台湾は病院内禁煙らしく、通りに面した病院ではその歩道にも禁煙の表記が。

歩道に面した病院の入り口

歩道のサイン

これから帰国。せっかく来たのに、短すぎてもったいない・・・。

2017/07/22

病棟再編成とは、自院のビジョンと国・地域のビジョンの整合性を図ることだ

MMオフィス工藤氏のfacebookやブログ(下記)にて、昨日のランチョンセミナーの資料が公開されている。

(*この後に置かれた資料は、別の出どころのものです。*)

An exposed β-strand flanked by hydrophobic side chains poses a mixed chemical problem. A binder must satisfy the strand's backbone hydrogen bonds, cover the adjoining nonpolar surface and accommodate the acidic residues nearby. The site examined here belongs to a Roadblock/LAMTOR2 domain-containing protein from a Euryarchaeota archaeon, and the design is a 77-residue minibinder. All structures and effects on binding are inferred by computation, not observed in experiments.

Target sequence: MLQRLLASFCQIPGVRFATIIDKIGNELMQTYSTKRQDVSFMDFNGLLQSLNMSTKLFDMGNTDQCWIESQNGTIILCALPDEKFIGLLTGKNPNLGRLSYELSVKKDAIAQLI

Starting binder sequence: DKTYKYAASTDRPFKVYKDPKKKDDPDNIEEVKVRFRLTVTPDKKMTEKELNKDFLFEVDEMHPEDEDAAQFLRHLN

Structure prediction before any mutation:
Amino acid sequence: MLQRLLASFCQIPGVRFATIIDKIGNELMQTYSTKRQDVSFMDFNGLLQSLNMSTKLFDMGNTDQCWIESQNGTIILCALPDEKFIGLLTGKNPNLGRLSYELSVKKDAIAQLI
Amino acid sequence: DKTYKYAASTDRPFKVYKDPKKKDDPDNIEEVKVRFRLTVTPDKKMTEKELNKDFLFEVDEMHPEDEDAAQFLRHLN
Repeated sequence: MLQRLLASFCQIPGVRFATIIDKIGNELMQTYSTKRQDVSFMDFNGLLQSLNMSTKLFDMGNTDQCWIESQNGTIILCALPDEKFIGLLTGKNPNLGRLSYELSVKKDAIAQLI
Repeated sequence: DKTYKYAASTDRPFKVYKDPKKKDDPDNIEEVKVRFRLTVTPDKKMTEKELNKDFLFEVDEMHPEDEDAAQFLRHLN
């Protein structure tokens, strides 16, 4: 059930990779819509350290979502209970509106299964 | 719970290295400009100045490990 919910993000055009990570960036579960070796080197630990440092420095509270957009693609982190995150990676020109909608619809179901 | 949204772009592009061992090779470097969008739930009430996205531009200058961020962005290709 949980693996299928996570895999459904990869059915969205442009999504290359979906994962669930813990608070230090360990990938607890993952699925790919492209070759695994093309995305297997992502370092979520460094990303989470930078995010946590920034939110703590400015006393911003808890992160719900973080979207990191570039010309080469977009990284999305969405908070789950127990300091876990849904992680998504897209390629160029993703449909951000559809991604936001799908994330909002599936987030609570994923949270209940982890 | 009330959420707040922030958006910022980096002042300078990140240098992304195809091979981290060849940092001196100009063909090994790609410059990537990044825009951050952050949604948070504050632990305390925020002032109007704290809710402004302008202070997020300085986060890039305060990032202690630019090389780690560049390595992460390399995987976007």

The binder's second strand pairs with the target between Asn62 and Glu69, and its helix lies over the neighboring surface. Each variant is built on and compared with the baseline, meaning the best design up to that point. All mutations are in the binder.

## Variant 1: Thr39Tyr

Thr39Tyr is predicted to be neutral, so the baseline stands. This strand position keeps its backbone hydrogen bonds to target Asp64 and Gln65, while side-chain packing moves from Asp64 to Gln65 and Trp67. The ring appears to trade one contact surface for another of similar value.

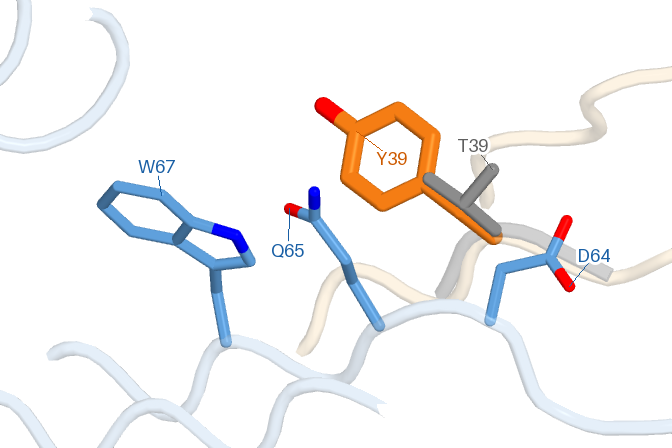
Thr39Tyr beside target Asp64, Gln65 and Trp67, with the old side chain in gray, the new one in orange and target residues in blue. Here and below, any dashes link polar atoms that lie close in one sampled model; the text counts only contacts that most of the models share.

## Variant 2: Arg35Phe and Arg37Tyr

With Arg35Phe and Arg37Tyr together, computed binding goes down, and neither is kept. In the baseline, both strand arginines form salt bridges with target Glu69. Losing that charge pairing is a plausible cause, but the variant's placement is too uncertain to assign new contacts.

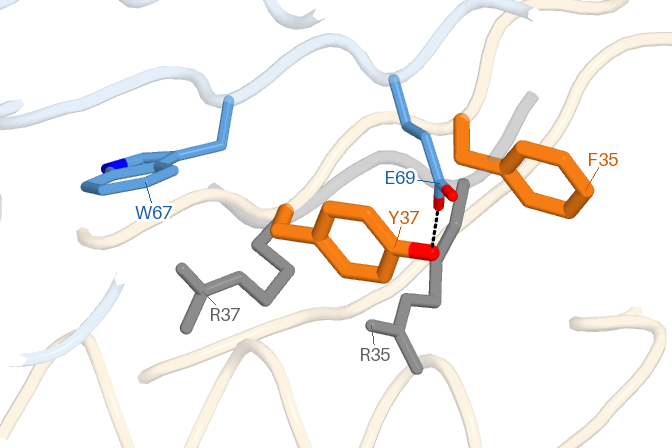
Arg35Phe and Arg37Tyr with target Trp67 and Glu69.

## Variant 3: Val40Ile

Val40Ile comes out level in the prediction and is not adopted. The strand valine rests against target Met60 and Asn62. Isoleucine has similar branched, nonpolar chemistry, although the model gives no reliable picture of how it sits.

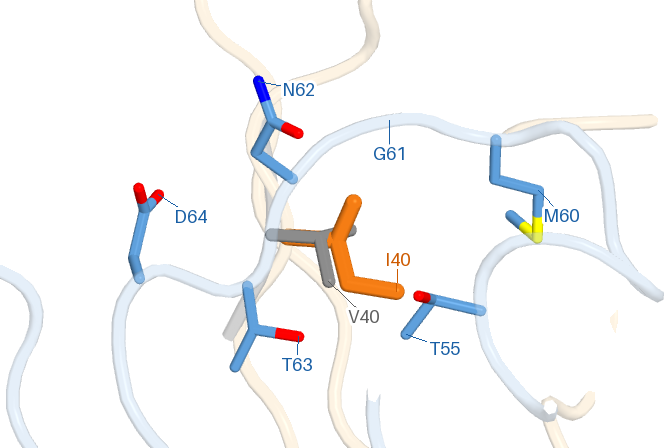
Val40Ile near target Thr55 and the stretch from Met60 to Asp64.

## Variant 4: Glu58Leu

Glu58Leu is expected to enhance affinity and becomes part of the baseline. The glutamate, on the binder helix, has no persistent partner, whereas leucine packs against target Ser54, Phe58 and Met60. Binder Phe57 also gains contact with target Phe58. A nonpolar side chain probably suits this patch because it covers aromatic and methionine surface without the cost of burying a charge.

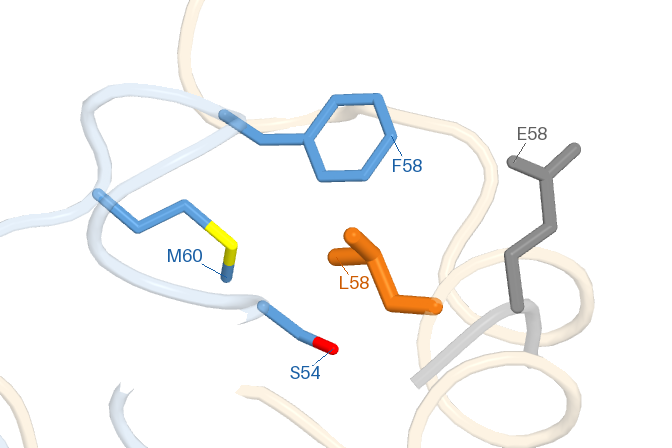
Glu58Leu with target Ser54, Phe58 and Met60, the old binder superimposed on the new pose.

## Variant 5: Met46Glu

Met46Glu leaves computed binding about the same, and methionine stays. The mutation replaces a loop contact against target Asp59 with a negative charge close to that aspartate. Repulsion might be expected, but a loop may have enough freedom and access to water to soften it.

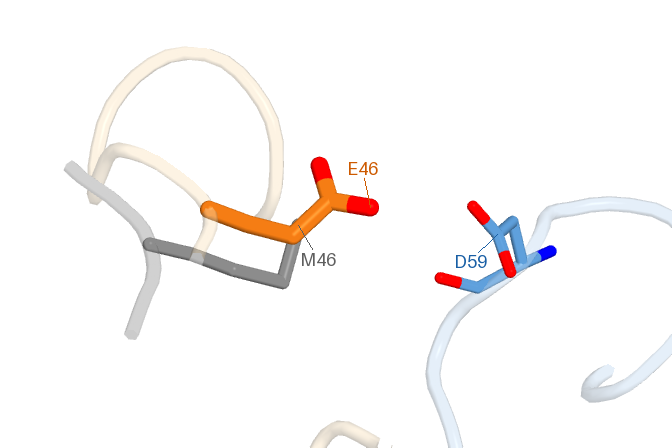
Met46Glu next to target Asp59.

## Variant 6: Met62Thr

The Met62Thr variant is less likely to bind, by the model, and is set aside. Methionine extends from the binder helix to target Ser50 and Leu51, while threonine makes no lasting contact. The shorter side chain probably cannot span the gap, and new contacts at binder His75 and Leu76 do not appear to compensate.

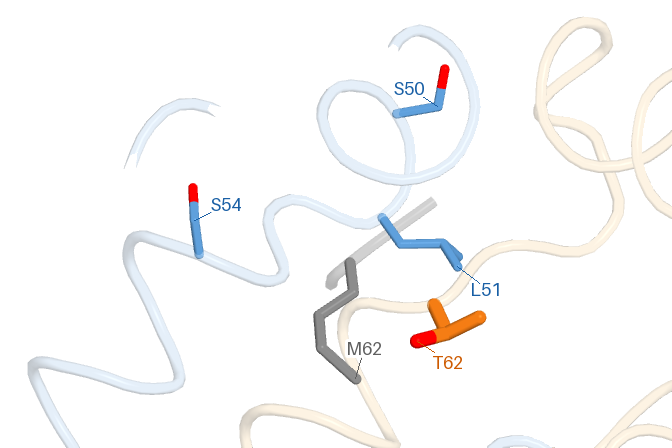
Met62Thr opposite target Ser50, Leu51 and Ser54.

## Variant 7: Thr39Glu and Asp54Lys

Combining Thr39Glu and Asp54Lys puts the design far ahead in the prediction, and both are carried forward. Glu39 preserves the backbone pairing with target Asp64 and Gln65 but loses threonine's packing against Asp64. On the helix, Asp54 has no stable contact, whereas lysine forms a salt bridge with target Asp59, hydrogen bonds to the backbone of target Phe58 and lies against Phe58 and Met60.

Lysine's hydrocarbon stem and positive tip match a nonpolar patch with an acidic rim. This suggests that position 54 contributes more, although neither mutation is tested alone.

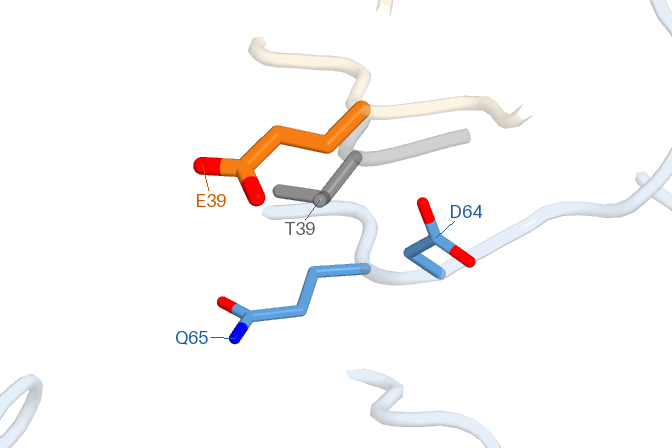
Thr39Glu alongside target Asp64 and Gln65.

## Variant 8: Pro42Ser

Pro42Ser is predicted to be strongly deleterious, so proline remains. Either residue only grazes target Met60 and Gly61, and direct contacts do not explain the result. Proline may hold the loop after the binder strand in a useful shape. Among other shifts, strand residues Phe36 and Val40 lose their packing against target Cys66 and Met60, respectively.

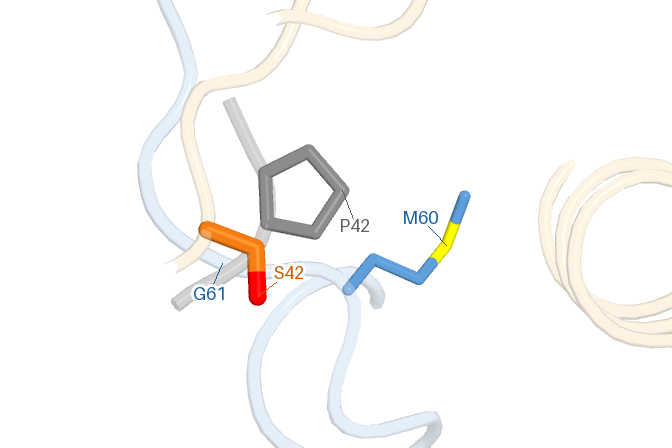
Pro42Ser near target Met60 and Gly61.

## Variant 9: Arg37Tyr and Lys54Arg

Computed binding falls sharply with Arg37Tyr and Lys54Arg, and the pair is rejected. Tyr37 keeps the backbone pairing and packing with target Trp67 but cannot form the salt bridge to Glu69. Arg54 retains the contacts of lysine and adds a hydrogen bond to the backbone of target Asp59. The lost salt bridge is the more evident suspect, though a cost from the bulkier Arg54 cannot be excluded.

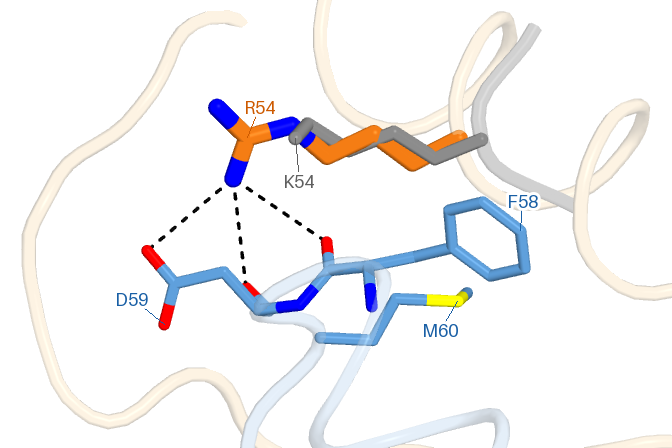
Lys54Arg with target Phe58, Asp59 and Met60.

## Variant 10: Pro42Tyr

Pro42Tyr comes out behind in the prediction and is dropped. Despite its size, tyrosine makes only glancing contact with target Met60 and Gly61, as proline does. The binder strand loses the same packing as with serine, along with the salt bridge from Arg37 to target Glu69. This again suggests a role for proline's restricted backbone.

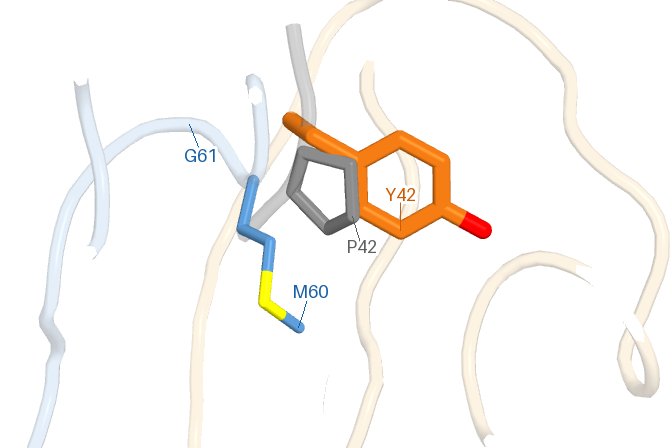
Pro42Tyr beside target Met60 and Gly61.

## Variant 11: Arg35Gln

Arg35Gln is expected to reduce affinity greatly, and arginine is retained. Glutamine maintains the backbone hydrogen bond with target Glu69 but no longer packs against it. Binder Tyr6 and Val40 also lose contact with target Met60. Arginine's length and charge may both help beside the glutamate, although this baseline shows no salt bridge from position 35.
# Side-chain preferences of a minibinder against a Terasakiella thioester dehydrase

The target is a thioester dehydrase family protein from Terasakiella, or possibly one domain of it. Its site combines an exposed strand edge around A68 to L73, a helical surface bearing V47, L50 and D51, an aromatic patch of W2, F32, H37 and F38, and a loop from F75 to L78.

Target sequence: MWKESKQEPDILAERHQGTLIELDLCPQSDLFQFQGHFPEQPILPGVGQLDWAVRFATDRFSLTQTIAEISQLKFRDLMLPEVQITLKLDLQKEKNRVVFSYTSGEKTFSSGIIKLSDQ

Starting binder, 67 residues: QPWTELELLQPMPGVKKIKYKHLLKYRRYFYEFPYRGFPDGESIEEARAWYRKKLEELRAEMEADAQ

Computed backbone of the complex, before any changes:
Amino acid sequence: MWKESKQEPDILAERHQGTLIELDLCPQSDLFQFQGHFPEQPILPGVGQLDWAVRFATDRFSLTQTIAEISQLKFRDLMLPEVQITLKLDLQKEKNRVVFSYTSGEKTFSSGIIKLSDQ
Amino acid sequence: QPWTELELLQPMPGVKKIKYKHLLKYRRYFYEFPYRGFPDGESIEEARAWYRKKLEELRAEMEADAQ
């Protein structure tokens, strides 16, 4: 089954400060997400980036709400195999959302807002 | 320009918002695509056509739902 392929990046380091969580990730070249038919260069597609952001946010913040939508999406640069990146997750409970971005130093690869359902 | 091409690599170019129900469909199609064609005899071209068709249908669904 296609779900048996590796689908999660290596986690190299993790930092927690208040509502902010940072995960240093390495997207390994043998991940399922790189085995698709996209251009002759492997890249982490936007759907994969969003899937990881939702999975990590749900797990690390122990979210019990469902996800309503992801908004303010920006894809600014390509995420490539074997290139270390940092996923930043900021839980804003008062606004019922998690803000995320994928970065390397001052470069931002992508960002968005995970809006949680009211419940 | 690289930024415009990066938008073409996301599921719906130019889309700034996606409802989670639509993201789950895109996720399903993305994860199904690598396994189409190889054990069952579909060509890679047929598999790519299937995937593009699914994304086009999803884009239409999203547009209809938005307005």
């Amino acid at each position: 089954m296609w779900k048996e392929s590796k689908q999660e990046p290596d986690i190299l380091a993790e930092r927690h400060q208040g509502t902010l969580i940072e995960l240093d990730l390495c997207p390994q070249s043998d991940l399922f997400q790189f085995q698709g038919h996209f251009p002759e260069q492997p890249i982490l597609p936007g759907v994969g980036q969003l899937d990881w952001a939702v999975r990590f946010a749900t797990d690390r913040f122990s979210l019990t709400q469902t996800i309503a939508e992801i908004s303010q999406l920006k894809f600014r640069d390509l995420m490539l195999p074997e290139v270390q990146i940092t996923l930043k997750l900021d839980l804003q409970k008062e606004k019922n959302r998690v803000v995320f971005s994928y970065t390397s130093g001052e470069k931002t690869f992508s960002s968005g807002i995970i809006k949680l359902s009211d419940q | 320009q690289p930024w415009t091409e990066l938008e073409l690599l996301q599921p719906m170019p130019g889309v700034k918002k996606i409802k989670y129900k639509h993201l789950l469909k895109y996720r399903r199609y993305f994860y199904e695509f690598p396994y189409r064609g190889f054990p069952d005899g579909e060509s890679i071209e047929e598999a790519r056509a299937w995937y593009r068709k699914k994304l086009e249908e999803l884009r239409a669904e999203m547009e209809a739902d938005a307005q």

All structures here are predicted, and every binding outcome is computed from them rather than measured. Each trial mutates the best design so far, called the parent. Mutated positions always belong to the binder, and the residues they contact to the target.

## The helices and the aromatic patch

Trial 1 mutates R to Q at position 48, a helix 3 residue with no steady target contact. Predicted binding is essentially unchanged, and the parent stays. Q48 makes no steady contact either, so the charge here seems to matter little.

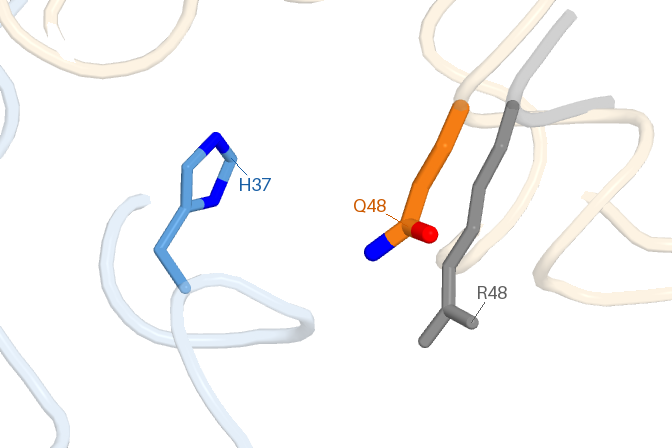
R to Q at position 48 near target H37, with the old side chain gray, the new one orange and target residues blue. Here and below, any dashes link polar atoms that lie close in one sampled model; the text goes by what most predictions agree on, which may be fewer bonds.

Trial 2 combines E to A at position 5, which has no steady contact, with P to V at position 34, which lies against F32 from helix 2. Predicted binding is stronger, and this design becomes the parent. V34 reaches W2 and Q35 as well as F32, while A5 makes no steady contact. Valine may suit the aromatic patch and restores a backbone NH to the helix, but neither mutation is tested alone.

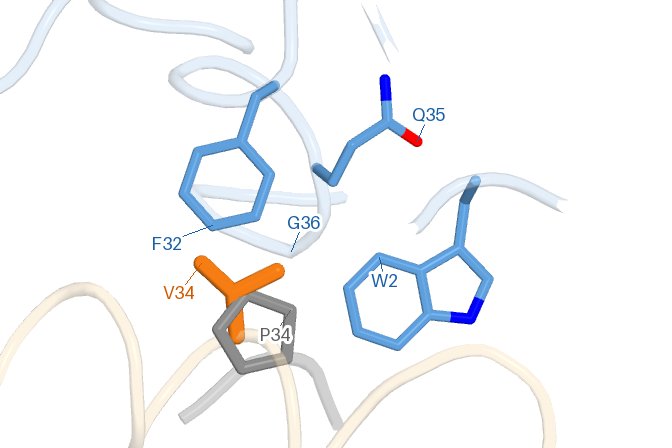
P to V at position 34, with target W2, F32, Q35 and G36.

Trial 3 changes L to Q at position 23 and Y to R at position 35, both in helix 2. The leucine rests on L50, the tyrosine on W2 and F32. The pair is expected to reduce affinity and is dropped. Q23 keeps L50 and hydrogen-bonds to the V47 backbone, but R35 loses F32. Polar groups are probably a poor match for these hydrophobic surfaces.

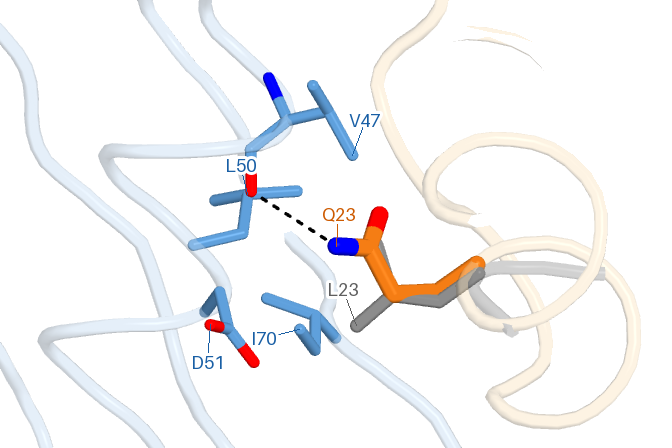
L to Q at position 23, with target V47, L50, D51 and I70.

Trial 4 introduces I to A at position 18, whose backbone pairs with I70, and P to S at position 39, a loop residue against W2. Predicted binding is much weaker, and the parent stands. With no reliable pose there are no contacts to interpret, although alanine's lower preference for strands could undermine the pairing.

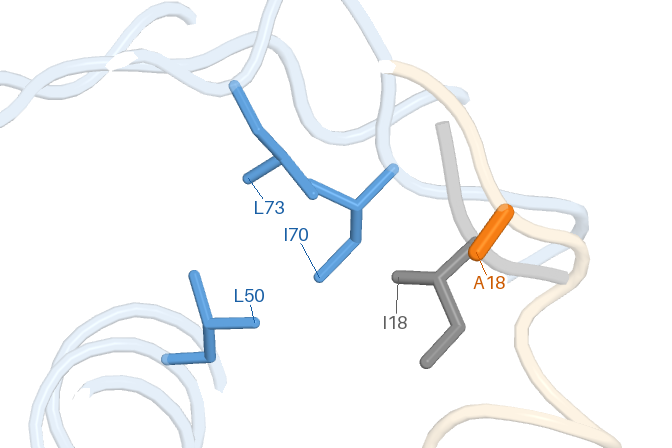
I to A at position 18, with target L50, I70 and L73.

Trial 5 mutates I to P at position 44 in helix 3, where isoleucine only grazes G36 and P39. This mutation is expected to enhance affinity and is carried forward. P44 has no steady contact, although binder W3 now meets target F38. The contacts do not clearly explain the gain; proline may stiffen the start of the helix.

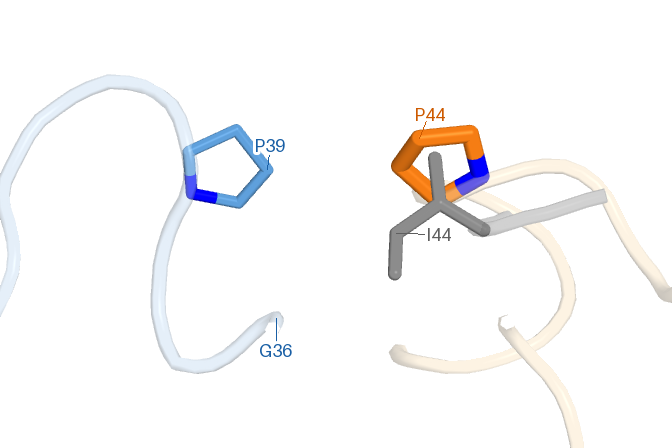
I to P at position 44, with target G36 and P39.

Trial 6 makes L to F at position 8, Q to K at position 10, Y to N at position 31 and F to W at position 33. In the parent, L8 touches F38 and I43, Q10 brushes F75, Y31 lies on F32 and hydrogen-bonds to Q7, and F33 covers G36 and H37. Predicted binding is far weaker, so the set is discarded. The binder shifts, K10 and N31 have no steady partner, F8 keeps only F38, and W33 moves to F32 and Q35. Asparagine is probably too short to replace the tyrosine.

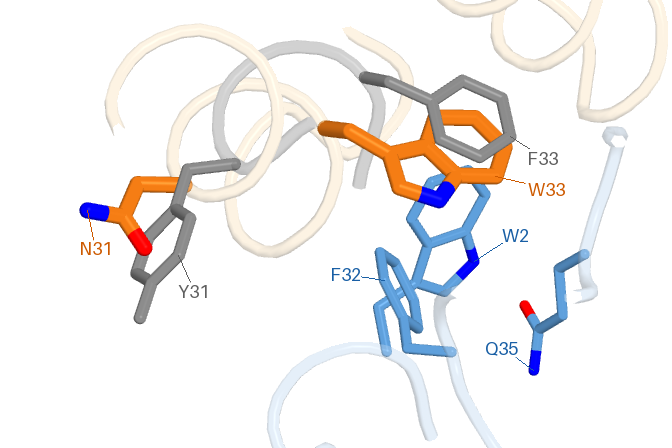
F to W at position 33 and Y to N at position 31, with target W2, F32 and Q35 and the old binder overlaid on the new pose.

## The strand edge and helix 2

神戸ポートピアホテルで日本病院学会ランチョンセミナ−講師|「なんちゃって医療経営学」 ㈱MMオフィス代表 工藤 高のブログ 神戸ポートピアホテルで日本病院学会ランチョンセミナ−講師|「なんちゃって医療経営学」 ㈱MMオフィス代表 工藤 高のブログ

この資料には、弊社の資料も一部引用くださっていて光栄だ。

P.11~13の地域医療構想・病床機能報告の病床機能区分と入院単価の資料は必見だ。ただ、この資料を基に『話した内容』が極めて大事であったと思われる。病棟再編成の戦略(≒自院のビジョン)と国・地域の方向性と同一致させるか、という情報がP.13に凝縮されている。

このP.13に病院団体の主張を重ねれば、どのポジションを選択しても、経営が成り立つようにして欲しい、ということになる。個人的には「適切な努力をすれば」経営が成り立つべきだと思っている。努力の範疇を超えた部分は、診療報酬で手当てすべきだと考えている。